(Extracted material)

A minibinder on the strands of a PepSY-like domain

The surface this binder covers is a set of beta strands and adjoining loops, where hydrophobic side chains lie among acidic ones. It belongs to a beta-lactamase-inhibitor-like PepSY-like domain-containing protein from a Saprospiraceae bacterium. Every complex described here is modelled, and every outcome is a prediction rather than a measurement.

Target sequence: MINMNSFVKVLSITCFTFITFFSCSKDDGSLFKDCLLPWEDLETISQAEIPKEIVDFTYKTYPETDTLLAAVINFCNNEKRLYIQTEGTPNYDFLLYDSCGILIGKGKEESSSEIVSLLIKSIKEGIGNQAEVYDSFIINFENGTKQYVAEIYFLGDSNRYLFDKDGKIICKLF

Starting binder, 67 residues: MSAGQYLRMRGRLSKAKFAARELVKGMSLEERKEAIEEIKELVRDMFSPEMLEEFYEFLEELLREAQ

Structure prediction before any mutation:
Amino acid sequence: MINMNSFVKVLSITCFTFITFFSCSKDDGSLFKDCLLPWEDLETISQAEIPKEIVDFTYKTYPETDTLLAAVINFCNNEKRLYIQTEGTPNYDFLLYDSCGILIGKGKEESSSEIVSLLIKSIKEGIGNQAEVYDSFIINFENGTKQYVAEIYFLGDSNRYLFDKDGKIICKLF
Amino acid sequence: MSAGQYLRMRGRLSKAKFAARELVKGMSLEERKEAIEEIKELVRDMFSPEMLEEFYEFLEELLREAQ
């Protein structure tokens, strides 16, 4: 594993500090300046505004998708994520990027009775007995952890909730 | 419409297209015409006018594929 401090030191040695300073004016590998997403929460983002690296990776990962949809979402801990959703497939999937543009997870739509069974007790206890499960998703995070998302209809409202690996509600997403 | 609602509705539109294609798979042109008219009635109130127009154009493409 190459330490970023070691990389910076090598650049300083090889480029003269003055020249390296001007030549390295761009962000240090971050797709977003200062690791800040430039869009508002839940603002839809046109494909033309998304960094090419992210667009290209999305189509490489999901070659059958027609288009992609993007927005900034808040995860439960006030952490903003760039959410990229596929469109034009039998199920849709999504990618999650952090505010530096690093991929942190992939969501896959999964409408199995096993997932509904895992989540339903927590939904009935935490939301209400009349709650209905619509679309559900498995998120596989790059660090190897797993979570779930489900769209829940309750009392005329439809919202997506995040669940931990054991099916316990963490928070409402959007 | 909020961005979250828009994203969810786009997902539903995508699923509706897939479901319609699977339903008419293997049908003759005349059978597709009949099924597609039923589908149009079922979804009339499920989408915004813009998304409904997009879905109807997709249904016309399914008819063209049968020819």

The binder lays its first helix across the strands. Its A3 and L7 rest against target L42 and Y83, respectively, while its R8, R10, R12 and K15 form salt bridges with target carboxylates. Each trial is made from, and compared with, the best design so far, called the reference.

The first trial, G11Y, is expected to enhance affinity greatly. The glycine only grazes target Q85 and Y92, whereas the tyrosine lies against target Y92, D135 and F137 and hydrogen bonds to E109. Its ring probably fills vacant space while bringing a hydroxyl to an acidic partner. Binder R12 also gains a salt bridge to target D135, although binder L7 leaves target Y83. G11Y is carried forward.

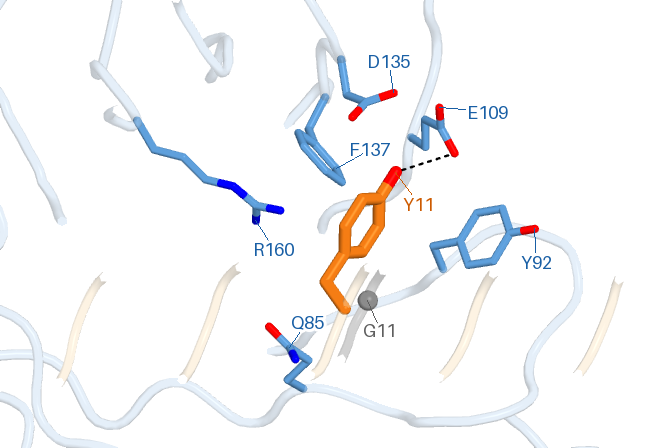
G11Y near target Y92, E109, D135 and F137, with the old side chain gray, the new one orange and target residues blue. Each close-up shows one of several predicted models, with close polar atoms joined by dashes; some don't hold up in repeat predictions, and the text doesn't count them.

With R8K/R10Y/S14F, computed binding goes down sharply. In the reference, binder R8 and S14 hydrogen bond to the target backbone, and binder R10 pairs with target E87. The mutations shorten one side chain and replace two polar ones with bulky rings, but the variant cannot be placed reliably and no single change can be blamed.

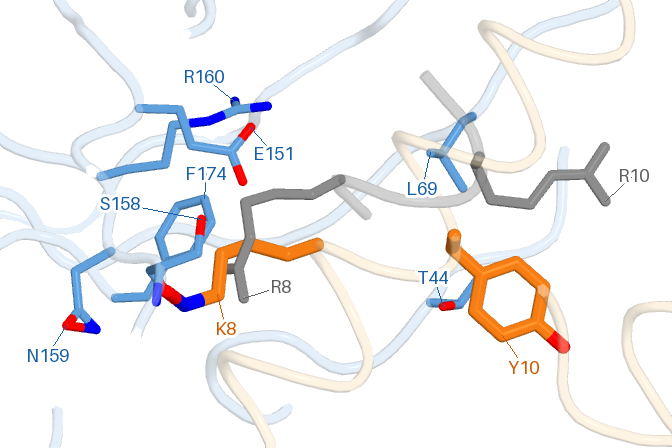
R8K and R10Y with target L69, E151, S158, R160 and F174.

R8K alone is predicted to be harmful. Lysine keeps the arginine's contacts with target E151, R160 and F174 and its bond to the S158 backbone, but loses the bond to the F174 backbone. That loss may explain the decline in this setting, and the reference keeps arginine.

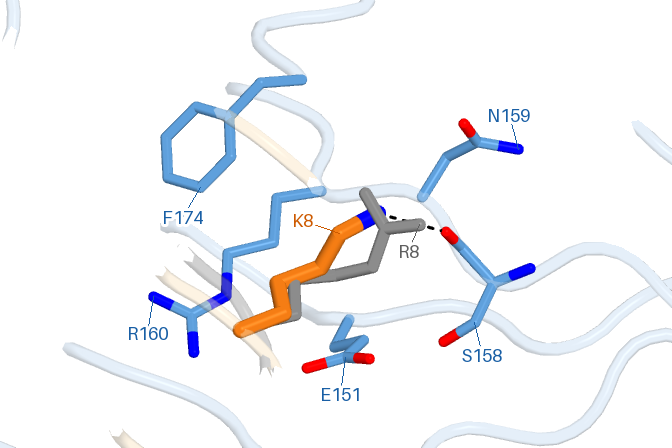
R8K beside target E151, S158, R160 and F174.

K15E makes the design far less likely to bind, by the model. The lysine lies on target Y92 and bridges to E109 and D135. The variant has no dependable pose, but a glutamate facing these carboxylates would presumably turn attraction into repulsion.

(End Extracted material)
(Extracted material)

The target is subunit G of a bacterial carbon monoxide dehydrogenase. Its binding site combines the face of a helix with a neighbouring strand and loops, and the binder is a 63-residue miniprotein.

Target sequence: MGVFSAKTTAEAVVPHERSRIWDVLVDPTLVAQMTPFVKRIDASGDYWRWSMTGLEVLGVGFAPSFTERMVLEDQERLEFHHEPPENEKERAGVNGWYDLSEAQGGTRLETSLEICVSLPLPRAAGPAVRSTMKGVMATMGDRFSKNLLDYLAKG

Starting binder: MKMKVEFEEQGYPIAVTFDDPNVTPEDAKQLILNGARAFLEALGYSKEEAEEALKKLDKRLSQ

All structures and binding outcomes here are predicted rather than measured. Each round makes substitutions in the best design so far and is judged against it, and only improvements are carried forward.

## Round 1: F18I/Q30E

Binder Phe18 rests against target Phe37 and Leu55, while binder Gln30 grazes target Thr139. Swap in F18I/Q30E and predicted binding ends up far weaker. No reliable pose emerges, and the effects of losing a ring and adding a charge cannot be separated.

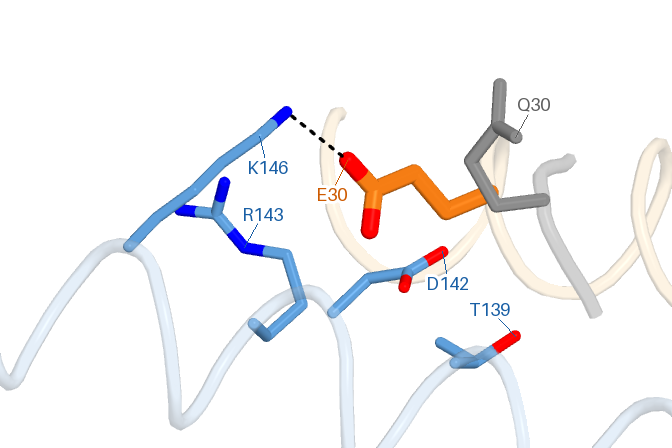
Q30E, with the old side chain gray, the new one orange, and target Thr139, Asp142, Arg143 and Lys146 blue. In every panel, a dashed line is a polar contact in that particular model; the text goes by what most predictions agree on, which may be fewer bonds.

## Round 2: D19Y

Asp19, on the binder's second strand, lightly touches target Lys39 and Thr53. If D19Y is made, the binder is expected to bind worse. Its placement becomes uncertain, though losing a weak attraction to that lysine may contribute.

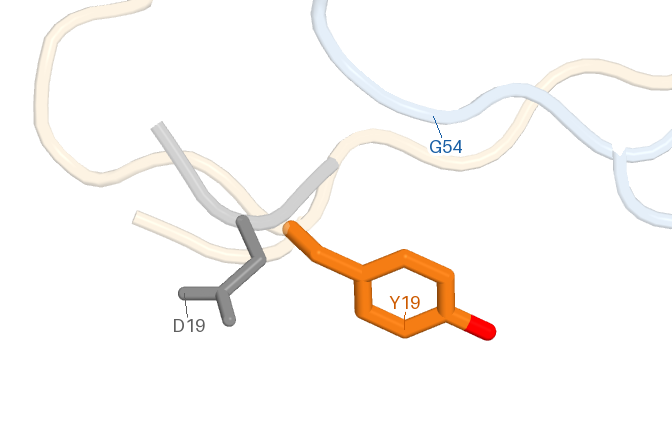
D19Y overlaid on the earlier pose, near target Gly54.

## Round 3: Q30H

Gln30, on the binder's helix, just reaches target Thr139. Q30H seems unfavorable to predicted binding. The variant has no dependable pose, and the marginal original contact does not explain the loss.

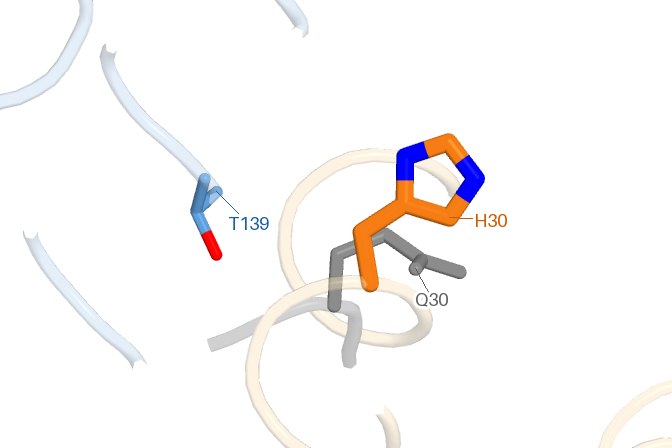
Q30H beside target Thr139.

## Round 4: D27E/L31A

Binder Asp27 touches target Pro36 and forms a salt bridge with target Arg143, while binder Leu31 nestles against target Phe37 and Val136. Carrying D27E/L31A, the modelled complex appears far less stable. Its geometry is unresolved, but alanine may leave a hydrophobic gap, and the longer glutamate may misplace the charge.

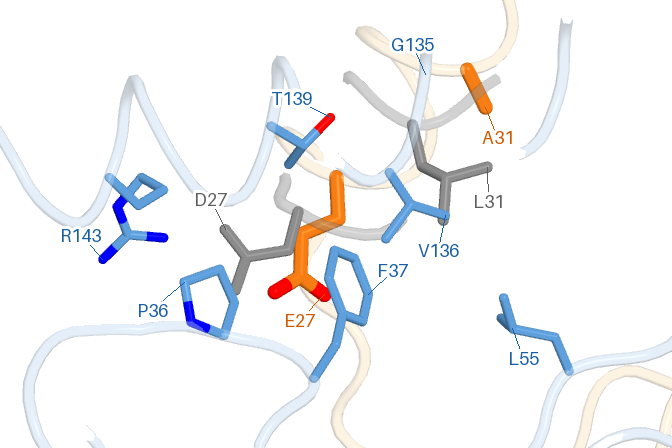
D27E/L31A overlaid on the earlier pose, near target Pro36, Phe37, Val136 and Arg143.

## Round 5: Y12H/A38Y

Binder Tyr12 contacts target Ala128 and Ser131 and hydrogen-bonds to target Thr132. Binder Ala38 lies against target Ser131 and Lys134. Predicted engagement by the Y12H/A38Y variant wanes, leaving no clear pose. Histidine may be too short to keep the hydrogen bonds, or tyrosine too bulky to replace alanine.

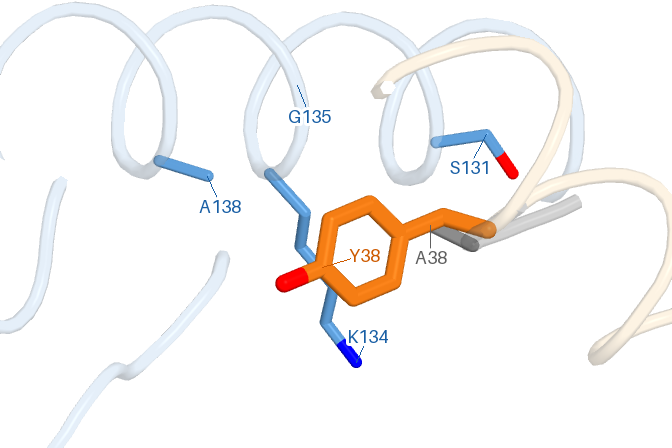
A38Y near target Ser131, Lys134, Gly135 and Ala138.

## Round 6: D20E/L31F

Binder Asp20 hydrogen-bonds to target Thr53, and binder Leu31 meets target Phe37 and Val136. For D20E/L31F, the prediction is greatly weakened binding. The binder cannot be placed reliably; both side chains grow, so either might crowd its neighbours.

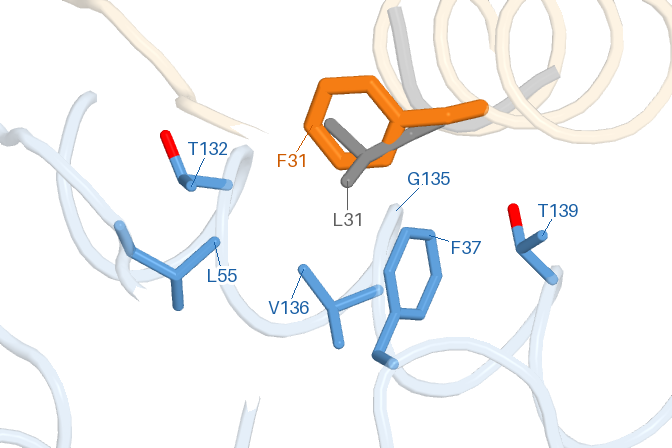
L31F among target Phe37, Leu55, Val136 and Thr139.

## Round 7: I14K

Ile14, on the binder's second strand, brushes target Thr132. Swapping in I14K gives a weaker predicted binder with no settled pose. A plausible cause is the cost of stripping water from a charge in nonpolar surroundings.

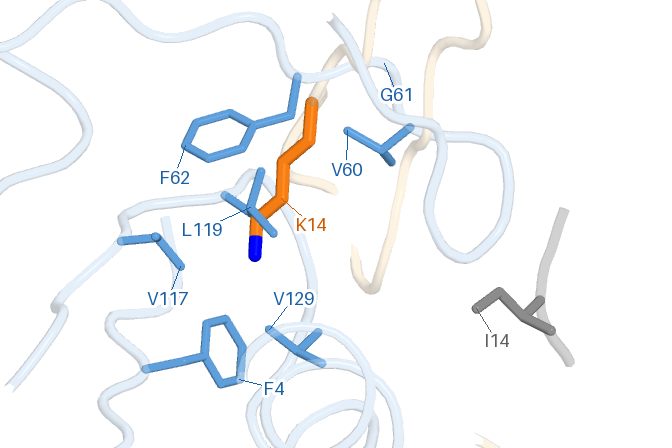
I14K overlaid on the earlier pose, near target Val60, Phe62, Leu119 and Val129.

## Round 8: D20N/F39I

(End Extracted material)

Work task
In the material above, which lines fall between the one holding "## Round 4: D27E/L31A" and the one holding "## Round 5: Y12H/A38Y", inclusive? Print exactly those, with the pictures left out.

Response box
## Round 4: D27E/L31A

Binder Asp27 touches target Pro36 and forms a salt bridge with target Arg143, while binder Leu31 nestles against target Phe37 and Val136. Carrying D27E/L31A, the modelled complex appears far less stable. Its geometry is unresolved, but alanine may leave a hydrophobic gap, and the longer glutamate may misplace the charge.

D27E/L31A overlaid on the earlier pose, near target Pro36, Phe37, Val136 and Arg143.

## Round 5: Y12H/A38Y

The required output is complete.